Directions for this task: Locate, in the data below, the line that contains "P107K laid onto" and the line that contains "## Step 6: Y104D"; reproduce exactly those two lines and every line between them, nothing more.

Records to use:
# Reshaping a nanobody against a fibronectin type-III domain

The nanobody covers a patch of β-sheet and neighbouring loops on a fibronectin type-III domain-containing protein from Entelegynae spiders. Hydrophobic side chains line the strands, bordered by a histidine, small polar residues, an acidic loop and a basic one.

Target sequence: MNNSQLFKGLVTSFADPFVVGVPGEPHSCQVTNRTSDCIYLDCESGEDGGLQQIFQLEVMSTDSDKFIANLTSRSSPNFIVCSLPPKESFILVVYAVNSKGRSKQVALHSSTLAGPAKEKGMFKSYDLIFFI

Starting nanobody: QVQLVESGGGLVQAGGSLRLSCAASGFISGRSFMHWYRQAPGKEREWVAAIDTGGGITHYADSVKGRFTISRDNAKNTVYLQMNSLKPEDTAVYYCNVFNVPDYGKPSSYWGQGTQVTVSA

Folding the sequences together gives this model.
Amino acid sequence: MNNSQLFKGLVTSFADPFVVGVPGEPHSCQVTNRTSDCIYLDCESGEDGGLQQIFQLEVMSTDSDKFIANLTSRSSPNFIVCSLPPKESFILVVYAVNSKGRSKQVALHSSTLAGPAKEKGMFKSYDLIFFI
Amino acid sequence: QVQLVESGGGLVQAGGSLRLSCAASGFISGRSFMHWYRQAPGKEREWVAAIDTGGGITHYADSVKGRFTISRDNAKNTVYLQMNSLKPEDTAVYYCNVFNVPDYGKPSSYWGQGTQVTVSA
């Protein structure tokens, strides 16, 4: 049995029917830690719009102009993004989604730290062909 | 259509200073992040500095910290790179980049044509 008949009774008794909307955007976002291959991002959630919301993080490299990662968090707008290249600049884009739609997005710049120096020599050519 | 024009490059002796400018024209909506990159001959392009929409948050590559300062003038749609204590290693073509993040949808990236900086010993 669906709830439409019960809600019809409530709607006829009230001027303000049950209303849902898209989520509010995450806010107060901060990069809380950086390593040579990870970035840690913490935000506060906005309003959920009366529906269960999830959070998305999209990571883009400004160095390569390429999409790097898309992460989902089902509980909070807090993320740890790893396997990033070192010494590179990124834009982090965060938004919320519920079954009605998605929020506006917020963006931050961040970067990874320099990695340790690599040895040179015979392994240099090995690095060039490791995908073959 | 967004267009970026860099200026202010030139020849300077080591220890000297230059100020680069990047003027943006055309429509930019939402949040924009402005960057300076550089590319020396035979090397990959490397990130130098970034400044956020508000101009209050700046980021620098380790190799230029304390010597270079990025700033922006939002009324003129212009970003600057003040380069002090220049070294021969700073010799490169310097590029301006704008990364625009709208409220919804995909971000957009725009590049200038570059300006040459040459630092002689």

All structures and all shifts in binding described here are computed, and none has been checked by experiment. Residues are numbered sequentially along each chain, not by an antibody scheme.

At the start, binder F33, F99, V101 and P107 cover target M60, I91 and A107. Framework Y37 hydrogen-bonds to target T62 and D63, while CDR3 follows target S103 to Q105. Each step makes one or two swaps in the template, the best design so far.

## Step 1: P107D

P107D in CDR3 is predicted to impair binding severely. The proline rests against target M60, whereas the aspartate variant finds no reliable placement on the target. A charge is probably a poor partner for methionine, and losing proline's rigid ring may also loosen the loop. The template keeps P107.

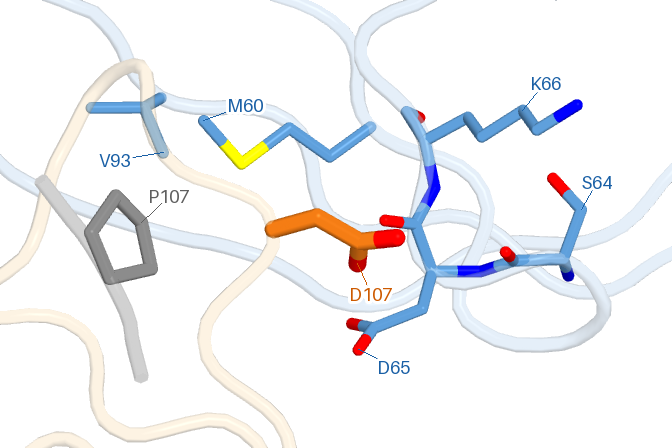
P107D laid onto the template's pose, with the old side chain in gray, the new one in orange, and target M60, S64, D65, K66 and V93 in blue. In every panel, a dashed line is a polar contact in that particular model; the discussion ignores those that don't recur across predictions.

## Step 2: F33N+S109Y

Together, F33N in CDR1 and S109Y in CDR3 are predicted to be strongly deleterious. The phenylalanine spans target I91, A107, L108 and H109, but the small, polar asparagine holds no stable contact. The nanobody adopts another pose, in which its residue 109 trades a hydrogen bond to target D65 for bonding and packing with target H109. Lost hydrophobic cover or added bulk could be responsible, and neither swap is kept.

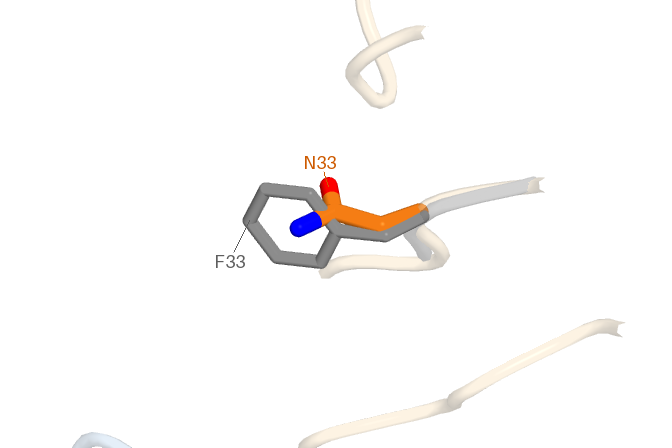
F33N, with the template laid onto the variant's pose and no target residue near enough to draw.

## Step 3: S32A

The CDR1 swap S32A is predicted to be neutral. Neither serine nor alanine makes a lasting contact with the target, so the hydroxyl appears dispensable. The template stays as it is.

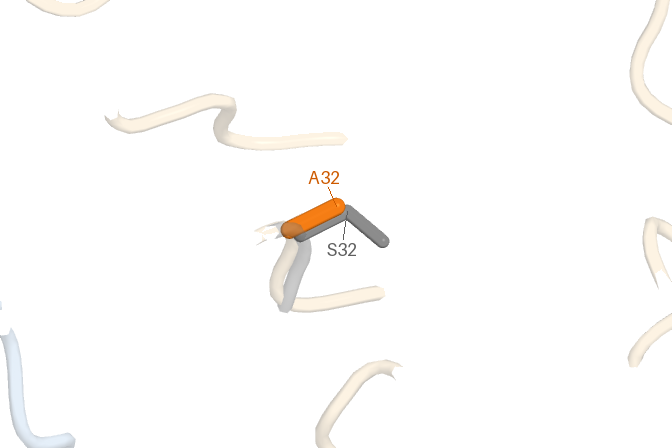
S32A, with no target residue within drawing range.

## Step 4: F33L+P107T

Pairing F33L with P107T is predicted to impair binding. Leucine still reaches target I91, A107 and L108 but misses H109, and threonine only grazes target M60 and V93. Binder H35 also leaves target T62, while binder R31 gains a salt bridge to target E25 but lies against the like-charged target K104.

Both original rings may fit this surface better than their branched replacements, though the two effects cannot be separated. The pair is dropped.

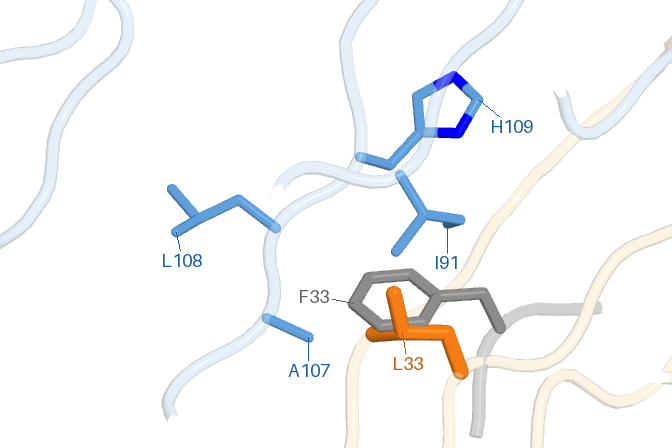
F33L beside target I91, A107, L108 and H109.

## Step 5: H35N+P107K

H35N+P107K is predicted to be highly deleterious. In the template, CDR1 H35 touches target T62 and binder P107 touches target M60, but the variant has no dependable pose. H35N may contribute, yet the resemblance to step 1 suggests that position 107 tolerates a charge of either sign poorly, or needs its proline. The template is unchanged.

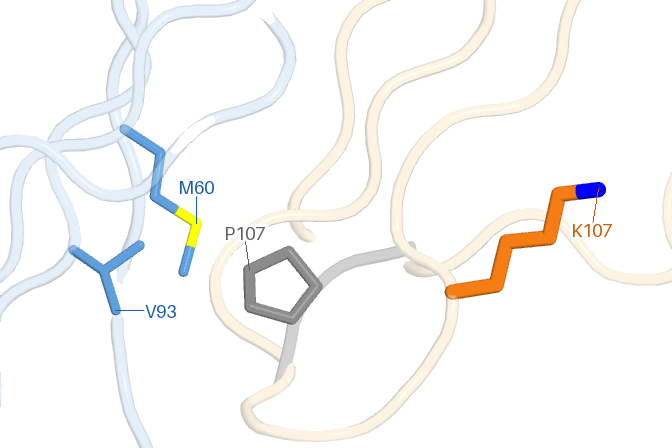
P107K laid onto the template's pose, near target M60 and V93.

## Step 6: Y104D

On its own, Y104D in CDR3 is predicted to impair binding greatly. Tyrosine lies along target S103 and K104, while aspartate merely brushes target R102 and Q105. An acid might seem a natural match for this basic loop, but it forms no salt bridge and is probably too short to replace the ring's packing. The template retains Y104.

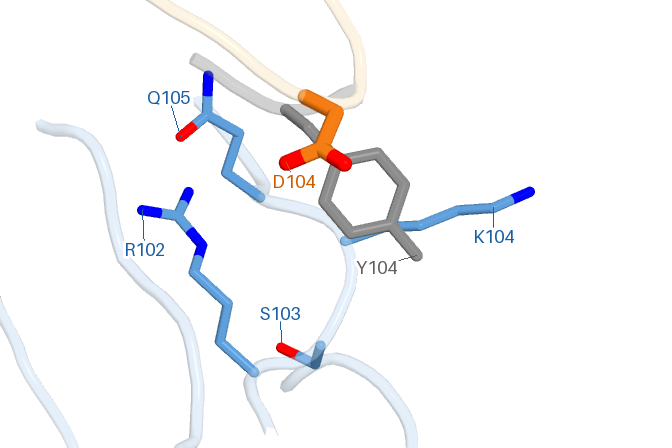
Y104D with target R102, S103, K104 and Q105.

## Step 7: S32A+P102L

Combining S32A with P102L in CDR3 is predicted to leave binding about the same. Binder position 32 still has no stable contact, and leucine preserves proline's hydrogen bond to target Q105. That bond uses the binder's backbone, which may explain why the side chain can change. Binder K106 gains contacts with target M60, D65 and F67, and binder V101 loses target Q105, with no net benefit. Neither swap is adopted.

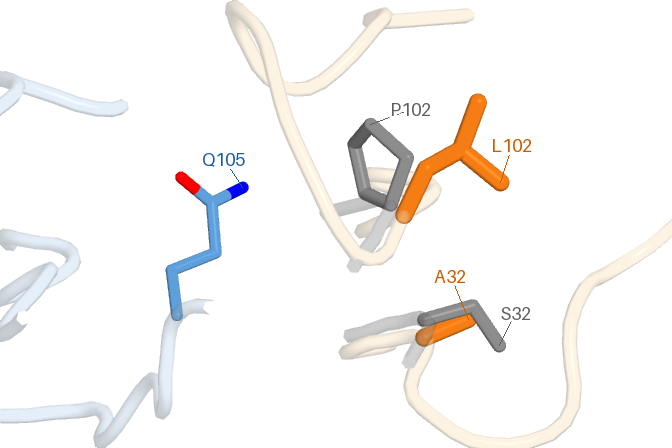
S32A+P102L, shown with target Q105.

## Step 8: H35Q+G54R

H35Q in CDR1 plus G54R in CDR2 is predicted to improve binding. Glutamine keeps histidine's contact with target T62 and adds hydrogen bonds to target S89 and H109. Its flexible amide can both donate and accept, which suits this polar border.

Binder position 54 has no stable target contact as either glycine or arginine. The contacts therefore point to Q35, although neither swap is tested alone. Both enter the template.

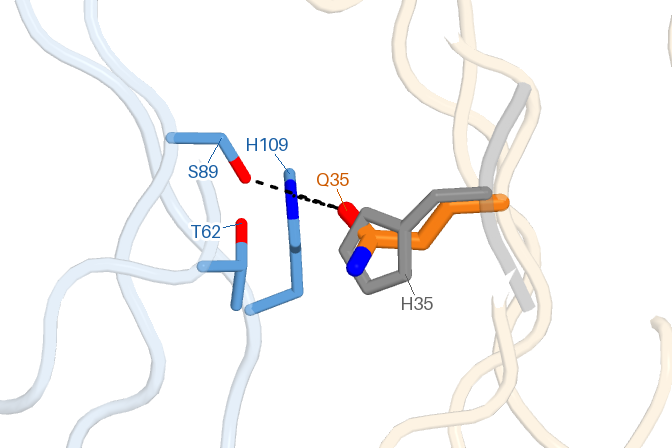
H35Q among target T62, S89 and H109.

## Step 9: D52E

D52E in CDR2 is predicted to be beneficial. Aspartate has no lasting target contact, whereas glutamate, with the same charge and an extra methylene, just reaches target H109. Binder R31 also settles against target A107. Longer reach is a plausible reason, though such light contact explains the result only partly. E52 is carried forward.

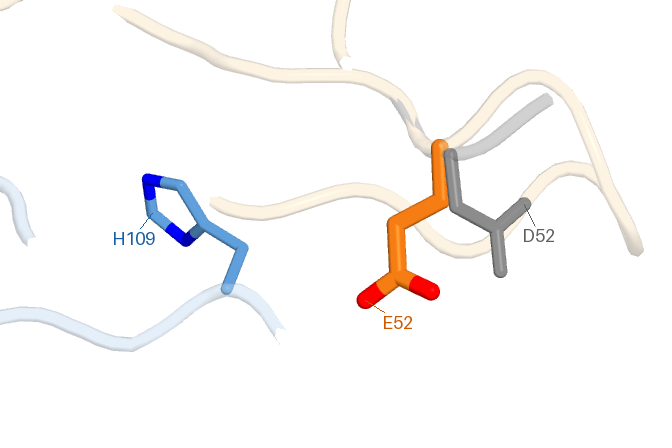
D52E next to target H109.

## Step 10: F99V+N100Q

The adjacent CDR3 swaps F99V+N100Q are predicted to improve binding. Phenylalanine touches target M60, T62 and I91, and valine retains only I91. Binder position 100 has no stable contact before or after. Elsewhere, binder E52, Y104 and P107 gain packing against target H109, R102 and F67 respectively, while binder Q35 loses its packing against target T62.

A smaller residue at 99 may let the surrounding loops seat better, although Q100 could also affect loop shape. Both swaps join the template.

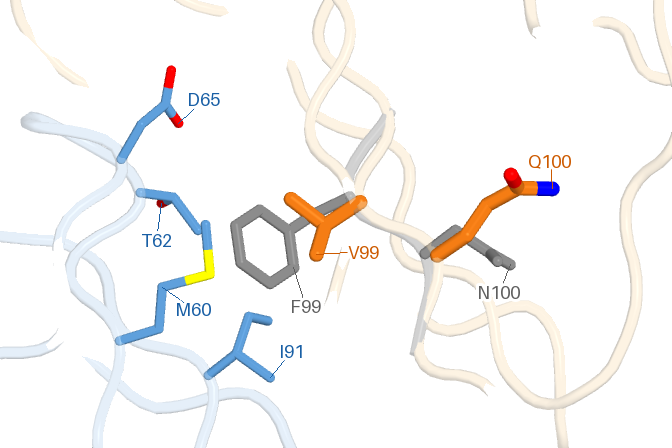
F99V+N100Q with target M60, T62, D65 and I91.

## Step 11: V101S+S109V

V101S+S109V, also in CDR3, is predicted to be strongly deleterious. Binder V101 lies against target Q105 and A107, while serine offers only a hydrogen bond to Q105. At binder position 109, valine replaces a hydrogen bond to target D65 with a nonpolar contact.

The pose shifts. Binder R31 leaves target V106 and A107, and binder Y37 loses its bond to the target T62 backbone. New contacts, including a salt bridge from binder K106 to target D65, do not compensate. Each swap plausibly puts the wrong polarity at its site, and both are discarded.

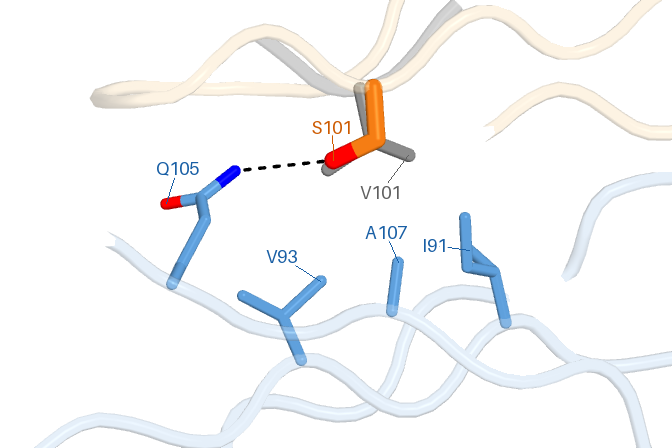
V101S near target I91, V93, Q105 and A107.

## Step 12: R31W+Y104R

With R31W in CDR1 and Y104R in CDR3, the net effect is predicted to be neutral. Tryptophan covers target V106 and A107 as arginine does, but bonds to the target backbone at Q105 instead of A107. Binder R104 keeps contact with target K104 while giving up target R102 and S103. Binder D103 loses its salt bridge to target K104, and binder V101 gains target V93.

Solved exercise:
P107K laid onto the template's pose, near target M60 and V93.

## Step 6: Y104D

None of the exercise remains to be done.